A nondescript pile of amphorae lying in eighteen metres of water to the west of the Giens Archipelago would become a reference site for underwater archaeology, as much for its artefacts of scientific interest as for the methods employed to excavate it.

An impressive cargo

From the day it was discovered in 1967, the wreck was vulnerable to looting. André Tchernia scheduled two dives which reported the presence of a large archaeological deposit under the meadows of Neptune grass (posidonia oceanica). Excavations brought to light 6,000 Roman wine amphorae of type Dressel 1B loaded in staggered rows. These amphorae featured a very large number of stamps, impressed into the baked clay, which indicated that they were dispatched from the Plain of Fondi in the region of Lazio, south of Rome. Analysis of their contents revealed the presence of red wine, sometimes flavoured with bay leaves to please the Gauls, the cargo’s intended recipients.

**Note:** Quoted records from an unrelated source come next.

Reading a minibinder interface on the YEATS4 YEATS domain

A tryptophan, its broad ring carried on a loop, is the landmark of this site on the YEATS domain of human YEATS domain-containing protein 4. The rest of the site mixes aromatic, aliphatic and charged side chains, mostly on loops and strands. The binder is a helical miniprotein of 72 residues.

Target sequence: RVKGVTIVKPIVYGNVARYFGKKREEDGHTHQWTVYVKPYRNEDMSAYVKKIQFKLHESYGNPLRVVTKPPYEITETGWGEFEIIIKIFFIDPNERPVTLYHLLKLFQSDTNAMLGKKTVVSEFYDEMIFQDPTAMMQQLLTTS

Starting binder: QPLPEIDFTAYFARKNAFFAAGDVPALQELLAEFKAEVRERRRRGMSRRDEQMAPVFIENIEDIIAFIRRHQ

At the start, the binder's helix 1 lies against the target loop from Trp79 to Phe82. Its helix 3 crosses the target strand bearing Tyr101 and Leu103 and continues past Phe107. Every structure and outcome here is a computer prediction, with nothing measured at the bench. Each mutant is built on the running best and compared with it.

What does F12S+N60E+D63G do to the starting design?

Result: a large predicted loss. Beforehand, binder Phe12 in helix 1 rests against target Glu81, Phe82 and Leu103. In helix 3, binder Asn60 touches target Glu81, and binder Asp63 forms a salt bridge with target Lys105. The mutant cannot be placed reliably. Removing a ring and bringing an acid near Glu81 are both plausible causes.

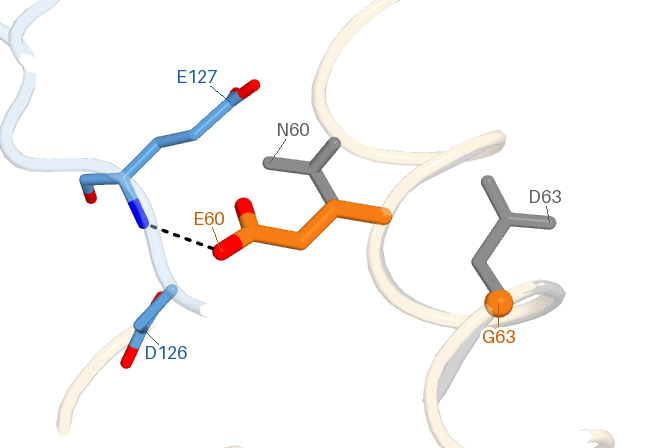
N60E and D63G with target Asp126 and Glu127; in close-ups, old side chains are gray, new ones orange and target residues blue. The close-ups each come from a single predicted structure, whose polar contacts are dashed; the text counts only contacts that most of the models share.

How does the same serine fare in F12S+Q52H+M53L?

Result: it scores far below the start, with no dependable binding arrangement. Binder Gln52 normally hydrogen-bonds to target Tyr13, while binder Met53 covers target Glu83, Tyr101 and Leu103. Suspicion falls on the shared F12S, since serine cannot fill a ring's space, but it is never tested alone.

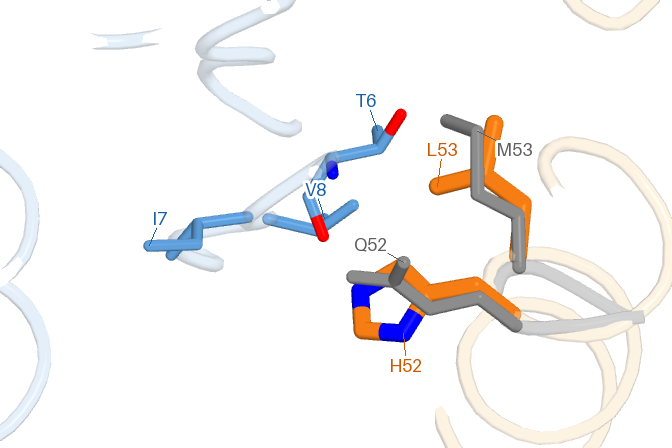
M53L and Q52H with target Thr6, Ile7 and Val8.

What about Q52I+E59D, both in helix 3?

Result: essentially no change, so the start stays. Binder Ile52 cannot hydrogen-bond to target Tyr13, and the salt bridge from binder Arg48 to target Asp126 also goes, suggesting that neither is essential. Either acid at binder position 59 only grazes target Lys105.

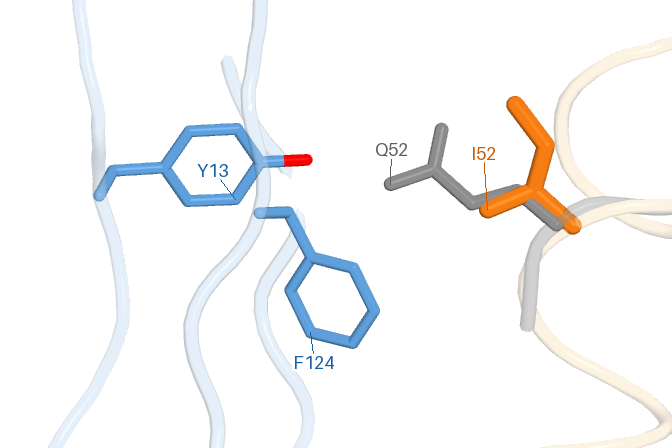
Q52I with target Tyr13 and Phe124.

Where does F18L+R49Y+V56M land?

1972-1982: The first exhaustive scientific excavation

The team (initially trained on the Planier 3 wreck) undertook a detailed analysis of the hull, which was 40 m long with a 9 m beam. Sunk some time between 75 and 60 BC, the boat resembled to an astonishing degree a vessel depicted on a third-century mosaic found in thermae at Thémétra, near Sousse in Tunisia. It was perhaps a myriophoroi, a large vessel of 450–500 tonnes displacement capable of carrying 10,000 amphorae.

" It is true to say that, in France, scientific underwater archaeology served its apprenticeship on the Planier 3 wreck. After that, Giens was its demonstration. In fact, I managed to achieve my goal of showing that we could undertake a large excavation as rigorously as most terrestrial ones, if not more so. " André Tchernia.